Shop talk: Marilyn Musgrave
Musgrave is vice president of government affairs for Susan B. Anthony Pro-Life America, the anti-abortion rights group. A Republican, she served three terms in the House and, before that, was a member of the Colorado Senate and House. She has been involved in local, state and federal campaigns for decades.
Starting out: She traces her interest in politics to her ninth grade government teacher, Mr. O’Brien. “I learned early on that what our elected officials did affected our daily lives and our future,” Musgrave said. “He was a liberal, by the way, but what an incredible teacher.” Later, as a married mother of four, she worked on several campaigns and got involved in local politics. Her first run for public office was for a seat on the local school board. She lost by 10 votes but won on her second try.
Most unforgettable campaign moment: Musgrave was running for reelection in 2008 when she encountered a stranger on an airplane. “I was coming out of the restroom, and this lady sees me and she just lights up,” Musgrave recalled. “She’s like, ‘Oh my goodness, I can’t believe I’m standing right next to you’ and ‘I’m so glad you’re running.’ She was effusive in her praise.”
After a few moments, Musgrave realized her fellow passenger had mixed her up with her Democratic opponent, Betsy Markey. “At first, I was just aghast, and then I thought, ‘Oh, let’s just go with this,’ so I thanked her profusely and sat down,” Musgrave said.
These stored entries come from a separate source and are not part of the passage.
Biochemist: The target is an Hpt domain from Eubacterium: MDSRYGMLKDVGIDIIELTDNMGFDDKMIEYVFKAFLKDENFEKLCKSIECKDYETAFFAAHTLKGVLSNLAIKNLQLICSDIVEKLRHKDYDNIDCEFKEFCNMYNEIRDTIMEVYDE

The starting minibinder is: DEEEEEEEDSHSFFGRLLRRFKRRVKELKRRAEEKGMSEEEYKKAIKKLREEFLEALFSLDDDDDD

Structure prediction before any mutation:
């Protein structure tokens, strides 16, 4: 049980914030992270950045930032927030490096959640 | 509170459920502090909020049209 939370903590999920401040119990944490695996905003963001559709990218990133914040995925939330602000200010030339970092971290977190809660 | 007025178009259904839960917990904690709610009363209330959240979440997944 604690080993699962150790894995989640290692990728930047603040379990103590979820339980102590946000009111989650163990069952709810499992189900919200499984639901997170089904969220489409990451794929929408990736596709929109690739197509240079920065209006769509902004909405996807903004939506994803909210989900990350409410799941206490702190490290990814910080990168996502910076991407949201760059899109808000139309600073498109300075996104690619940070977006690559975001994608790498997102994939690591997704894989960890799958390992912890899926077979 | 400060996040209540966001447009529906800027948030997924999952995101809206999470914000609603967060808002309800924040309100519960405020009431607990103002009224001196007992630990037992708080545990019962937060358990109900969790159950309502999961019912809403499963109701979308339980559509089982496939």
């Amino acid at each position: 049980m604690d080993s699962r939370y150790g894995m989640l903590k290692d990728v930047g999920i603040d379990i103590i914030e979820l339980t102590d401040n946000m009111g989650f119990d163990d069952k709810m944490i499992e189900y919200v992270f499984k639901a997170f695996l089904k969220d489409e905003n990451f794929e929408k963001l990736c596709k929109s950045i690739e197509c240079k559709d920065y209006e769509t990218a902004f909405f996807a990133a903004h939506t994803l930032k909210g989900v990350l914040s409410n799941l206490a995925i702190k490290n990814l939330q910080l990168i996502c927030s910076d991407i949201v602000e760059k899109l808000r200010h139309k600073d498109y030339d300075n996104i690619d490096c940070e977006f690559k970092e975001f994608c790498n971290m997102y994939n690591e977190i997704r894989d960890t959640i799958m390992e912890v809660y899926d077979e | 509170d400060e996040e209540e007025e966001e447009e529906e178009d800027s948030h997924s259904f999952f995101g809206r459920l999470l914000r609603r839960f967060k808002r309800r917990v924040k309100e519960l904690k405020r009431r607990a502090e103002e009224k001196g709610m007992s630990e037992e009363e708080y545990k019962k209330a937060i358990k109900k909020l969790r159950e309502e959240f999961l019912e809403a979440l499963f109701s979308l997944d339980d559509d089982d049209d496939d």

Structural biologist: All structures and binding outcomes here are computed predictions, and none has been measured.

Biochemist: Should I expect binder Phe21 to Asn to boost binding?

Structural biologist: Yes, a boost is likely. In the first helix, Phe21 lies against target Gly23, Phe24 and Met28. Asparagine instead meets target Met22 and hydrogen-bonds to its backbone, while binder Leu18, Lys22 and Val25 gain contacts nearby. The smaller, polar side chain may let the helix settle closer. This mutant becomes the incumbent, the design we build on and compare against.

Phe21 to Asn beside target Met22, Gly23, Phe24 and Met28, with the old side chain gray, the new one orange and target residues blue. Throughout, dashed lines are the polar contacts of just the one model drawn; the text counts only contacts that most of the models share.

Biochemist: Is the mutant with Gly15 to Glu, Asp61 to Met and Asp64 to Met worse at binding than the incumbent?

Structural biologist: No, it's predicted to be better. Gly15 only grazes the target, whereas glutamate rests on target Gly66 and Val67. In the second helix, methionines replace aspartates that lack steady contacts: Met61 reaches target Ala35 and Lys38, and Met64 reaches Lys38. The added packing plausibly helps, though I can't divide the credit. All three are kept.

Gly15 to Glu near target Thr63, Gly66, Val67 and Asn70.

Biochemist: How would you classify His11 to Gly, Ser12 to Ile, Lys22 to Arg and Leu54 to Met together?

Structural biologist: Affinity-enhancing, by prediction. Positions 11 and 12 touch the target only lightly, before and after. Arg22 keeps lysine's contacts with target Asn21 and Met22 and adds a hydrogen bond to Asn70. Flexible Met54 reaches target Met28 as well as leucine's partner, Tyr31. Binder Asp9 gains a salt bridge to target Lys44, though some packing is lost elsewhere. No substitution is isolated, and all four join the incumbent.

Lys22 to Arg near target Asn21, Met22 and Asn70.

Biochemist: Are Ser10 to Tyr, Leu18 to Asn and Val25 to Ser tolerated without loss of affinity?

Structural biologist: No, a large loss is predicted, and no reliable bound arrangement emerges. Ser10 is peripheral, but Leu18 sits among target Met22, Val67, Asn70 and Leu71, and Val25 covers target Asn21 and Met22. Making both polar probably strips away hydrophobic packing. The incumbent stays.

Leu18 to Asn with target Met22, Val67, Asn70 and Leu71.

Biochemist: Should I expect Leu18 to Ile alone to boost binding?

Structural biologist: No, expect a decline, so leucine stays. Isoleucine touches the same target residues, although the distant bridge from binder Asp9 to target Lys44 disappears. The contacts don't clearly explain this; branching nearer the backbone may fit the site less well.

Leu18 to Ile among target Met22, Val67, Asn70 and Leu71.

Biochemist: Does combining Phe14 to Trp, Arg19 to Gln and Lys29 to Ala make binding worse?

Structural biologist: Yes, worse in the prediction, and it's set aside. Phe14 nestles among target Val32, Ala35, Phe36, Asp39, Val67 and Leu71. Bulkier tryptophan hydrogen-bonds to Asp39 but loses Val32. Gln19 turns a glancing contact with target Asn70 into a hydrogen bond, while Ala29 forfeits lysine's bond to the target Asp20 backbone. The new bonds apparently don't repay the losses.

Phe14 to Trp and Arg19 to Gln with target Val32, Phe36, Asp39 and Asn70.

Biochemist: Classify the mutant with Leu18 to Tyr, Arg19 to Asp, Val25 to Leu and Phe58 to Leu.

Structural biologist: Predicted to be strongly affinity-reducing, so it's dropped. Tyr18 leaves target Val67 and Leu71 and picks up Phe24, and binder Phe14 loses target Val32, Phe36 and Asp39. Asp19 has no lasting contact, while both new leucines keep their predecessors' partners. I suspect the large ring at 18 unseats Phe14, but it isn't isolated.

She wound up losing the election to Markey but the experience served as a reminder that “you don’t want to take yourself too seriously” in politics.
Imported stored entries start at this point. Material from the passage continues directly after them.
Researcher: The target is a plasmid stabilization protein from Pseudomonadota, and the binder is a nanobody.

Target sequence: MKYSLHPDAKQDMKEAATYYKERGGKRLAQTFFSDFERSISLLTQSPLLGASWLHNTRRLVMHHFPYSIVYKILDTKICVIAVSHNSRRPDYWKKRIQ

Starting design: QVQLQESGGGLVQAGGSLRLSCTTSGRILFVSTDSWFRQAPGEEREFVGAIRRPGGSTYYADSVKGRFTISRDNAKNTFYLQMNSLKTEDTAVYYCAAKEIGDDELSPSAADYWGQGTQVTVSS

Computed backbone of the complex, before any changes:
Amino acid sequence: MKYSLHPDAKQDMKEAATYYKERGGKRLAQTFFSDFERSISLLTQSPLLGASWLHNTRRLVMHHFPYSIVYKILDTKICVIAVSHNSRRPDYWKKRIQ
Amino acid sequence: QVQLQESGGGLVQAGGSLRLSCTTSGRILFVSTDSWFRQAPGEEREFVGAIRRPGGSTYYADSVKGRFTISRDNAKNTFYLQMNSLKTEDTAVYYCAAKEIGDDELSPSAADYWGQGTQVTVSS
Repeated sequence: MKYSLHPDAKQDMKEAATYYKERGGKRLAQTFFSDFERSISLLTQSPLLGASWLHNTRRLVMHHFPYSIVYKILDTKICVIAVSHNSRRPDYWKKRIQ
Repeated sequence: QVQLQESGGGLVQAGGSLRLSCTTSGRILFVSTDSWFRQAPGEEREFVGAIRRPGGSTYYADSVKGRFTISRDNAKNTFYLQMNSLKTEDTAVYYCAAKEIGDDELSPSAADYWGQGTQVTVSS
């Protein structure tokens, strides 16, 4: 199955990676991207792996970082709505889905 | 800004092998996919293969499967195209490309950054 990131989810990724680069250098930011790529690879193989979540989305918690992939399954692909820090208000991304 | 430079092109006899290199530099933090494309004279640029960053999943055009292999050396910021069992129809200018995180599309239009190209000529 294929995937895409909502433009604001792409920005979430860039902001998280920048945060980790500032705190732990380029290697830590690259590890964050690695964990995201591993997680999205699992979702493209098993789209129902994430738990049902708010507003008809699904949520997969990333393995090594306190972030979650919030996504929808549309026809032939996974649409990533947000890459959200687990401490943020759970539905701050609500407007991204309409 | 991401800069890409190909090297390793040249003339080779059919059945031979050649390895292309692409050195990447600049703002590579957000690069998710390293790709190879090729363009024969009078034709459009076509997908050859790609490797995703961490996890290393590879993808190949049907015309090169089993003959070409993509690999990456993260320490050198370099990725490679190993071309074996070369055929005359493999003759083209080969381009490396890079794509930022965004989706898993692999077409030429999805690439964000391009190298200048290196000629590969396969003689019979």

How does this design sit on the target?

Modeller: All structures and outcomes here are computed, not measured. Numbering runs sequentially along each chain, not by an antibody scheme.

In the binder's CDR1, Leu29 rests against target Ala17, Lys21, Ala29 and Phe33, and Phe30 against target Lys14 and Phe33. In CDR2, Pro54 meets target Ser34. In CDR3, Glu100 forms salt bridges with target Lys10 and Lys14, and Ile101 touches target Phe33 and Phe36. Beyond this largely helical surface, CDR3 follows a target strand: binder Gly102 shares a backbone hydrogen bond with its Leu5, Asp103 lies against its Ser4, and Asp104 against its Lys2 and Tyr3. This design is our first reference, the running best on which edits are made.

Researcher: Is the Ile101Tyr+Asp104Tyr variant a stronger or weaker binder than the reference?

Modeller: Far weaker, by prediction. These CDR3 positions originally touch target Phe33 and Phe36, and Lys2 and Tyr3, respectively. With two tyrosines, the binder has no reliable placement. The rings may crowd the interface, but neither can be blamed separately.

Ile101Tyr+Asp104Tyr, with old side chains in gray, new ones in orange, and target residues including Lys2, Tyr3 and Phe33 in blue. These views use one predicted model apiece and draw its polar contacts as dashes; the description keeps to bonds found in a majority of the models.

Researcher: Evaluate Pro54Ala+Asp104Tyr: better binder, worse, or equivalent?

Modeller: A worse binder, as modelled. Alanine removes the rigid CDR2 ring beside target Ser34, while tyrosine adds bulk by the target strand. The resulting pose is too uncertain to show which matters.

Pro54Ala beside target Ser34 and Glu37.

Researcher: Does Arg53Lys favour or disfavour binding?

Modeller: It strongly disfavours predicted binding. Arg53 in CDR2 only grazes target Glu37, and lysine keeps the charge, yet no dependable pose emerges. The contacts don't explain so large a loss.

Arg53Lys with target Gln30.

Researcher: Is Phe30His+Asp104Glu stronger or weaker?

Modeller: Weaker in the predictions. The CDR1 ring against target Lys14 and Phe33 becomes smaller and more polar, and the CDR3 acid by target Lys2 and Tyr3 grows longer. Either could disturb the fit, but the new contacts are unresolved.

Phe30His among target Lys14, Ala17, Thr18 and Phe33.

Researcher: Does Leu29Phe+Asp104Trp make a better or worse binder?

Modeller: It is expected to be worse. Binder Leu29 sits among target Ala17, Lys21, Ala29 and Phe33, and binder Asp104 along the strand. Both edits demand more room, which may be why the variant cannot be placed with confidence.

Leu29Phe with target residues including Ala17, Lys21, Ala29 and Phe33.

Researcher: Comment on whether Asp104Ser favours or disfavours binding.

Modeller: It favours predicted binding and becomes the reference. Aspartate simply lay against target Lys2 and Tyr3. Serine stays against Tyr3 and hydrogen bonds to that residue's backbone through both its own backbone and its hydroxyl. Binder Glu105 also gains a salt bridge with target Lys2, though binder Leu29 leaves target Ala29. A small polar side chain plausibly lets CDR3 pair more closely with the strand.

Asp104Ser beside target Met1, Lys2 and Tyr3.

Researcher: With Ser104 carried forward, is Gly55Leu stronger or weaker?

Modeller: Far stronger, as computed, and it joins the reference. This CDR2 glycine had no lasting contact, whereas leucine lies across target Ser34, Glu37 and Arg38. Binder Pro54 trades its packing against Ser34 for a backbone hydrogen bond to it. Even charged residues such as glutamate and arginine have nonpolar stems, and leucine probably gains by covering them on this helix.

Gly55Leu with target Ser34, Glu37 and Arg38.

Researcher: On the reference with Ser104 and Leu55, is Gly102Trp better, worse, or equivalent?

Biggest campaign regret: “There have been many disappointments along the way,” she said, citing her own electoral losses as well as those of fellow Colorado Republicans. But her big-picture regret is Colorado’s overall shift from a Republican-leaning state to one where Democrats hold all statewide offices and control both legislative chambers. “Seeing my state go blue with all these liberal policies [is] my biggest regret,” she said. “I want my state back.”
Unconventional wisdom: Stand by your principles, take the tough votes and hold your head high, she said. “Baptisms by fire are good for you,” she said. “Get a thick skin and, no matter how discouraged you get, realize with a heart of gratitude that this is the best thing going in the whole world. What a blessing.”
The first March for Life since the Supreme Court struck down the Roe v. Wade decision happens on Friday afternoon, while VP Harris speaks in Florida Sunday to mark the Roe ruling’s 50th anniversary.